In the mountains, Deeba kept running the family: she remarried her daughter-in-law to another of her sons when the first was killed in an airstrike. She arranged the marriage of her widowed daughter, Rewa –– who had lost her husband in combat just a month after their wedding –– to a nephew who himself had lost his first wife in a rocket explosion.
Despite so much sorrow in her 22 years, Rewa is cheerful. “Life was simple there, we chose to live just like our prophet used to live … we were happy,” she says.
“The men in Daesh were better than the men here … they would turn their eyes not to look at us.” And attacks on civilians? “I swear it’s a big lie … they have never done anything like that,” she responds.
Atfah, 24, from Punjab, arrived from Pakistan to live with Isis about three years ago, with her sisters and mother, an ex-English teacher. One brother died fighting in Syria. A second one told them to join him in Afghanistan.
“My brother called us to come for jihad,” she says. “He said that the Americans drop airstrikes and put bombs on Muslims, and kill our children and women … That’s why we do jihad.”
Handling hundreds of women and children is an unprecedented challenge for the government.

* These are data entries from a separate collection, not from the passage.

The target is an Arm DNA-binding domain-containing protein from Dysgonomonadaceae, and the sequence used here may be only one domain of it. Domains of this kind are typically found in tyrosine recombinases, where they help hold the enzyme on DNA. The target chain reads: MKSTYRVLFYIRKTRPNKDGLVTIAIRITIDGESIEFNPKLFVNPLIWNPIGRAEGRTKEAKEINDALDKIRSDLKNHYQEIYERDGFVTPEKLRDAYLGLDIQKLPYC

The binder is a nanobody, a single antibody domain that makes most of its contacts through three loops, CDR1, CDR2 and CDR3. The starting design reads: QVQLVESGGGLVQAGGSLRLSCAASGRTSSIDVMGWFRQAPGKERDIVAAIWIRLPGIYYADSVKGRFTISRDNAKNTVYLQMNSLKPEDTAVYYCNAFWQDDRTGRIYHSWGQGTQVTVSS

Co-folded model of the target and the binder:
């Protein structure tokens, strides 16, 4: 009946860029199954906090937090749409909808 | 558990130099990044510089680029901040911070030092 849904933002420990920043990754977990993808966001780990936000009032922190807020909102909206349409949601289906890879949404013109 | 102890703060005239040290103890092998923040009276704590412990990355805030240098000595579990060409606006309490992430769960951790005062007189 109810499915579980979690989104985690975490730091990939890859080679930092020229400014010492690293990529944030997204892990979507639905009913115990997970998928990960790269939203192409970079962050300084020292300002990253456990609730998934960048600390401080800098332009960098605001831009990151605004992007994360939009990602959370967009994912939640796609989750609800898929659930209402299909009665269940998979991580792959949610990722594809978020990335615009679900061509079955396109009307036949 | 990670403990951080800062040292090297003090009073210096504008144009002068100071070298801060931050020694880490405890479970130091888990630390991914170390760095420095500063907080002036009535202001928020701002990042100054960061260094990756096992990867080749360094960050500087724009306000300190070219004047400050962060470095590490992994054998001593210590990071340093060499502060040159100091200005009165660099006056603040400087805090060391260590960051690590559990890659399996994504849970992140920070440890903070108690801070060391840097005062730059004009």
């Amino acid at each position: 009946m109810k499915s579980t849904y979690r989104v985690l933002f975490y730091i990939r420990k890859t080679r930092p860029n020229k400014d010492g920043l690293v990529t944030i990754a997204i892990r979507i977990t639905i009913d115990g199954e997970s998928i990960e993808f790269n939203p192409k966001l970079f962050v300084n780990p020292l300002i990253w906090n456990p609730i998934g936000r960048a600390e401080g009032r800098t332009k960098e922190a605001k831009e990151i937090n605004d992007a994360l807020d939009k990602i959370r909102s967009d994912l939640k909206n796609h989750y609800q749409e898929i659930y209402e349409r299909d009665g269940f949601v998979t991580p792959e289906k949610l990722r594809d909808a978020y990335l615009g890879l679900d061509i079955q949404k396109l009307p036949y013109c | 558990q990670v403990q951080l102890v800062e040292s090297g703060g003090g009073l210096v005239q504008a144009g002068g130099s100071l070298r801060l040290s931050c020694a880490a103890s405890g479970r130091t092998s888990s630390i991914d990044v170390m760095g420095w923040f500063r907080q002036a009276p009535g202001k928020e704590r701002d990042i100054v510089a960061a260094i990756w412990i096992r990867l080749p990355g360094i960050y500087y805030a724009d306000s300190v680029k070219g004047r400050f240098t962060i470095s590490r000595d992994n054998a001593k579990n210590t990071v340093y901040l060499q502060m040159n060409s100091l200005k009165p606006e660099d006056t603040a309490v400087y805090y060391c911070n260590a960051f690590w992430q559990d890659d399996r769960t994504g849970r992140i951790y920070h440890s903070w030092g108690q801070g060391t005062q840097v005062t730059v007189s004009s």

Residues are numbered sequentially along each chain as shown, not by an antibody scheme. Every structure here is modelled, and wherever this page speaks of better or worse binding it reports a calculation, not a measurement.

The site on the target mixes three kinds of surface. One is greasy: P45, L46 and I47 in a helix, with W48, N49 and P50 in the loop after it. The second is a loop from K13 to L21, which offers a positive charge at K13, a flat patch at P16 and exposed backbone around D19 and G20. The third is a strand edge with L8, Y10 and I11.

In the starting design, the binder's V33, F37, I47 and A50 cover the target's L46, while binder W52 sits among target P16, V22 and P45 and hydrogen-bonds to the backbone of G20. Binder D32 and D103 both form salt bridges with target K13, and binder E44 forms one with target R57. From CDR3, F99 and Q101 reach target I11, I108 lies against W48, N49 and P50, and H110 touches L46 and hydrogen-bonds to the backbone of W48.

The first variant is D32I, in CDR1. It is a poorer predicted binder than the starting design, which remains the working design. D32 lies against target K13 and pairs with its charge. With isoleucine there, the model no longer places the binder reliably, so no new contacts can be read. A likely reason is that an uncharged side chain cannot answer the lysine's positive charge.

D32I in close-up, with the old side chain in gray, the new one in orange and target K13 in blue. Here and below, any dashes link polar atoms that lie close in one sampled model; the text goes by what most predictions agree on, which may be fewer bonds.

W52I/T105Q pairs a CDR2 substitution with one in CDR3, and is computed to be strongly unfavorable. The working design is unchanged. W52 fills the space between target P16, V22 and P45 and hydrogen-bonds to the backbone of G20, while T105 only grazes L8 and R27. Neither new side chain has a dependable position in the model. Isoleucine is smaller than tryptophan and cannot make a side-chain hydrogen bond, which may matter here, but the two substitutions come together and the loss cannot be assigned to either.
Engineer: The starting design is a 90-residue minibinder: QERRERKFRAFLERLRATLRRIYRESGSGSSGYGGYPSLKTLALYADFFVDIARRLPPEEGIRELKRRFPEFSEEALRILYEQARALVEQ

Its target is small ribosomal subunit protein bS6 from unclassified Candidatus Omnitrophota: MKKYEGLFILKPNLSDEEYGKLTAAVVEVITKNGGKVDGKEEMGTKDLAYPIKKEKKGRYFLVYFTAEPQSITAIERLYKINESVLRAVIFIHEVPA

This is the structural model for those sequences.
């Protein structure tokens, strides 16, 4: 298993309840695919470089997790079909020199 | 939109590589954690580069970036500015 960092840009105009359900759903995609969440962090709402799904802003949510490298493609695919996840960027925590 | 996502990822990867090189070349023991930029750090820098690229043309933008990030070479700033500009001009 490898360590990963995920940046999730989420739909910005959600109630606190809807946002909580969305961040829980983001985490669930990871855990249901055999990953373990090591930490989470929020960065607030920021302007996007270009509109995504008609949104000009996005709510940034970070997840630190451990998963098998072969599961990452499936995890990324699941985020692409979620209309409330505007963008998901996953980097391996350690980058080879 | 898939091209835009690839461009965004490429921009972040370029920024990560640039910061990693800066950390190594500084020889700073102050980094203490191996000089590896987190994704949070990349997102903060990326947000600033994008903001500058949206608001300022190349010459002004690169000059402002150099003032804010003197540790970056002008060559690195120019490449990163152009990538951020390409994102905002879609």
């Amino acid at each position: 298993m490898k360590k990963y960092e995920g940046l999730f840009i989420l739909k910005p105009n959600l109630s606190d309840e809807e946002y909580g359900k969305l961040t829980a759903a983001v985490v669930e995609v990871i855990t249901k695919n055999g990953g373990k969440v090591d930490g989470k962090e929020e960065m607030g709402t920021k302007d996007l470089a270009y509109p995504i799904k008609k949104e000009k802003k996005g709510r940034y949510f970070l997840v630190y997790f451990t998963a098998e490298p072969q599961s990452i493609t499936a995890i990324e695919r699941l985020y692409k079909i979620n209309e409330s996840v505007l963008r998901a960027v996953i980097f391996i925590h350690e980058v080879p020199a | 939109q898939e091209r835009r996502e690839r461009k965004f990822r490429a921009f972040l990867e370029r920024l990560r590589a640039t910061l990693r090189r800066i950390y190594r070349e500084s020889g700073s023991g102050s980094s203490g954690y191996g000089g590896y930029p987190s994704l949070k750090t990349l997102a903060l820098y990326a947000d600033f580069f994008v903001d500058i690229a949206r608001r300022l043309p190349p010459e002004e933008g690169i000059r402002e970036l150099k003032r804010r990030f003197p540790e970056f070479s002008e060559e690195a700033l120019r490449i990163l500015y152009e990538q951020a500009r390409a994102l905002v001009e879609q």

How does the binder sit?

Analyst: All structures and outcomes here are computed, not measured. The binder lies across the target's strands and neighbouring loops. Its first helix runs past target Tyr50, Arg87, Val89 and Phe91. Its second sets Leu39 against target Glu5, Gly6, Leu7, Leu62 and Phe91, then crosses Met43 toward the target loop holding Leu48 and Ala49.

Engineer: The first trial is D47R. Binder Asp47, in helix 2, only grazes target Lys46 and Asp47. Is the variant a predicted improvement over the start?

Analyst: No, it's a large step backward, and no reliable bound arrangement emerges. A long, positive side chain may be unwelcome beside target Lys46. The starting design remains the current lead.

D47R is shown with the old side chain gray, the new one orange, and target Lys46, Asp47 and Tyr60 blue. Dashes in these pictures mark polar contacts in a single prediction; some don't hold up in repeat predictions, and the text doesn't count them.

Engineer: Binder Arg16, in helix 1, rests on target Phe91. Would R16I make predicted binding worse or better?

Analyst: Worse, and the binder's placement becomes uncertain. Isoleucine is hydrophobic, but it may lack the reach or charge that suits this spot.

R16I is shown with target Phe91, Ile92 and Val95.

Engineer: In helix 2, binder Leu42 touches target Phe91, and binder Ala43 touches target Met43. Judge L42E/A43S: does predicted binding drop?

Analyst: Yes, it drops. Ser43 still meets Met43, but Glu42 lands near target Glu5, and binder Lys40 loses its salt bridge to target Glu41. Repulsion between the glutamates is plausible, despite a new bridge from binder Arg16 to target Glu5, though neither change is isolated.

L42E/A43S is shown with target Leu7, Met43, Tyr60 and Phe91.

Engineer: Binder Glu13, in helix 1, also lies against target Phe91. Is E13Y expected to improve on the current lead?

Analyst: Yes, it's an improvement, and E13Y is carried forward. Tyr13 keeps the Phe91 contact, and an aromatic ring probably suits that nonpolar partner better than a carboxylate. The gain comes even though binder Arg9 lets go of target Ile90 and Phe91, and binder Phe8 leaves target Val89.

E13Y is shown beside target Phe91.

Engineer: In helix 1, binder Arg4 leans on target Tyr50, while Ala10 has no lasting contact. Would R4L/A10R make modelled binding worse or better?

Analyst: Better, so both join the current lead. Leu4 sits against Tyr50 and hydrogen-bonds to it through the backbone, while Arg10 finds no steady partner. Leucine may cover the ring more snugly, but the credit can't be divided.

For Javid Faisal, spokesman of the Afghan National Security Council, the women are a threat. “Wives and children of Daesh fighters were all radicalised to an extreme level,” he warned. “We can’t release them the way they are right now.”
But the reality is more nuanced. According to a security source working on the issue, although some women did have an active role and are awaiting trial for membership of a terrorist group, others “are here because they were accompanying their husbands, and didn’t participate as fighters or support”.
For these women, authorities are trying to establish identities, to send them back to their families or embassies. It is a long process, dogged by political wrangling.
While many women fear being sent home, Ela, 30, wants to leave at any cost. Originally from Turkey, she was troubled by what she found in the rough, remote mountains of Nangarhar. “Afghanistan is like a different planet,” she says.
She is one of the few with harsh words about the fighters: “They think women don’t understand anything.”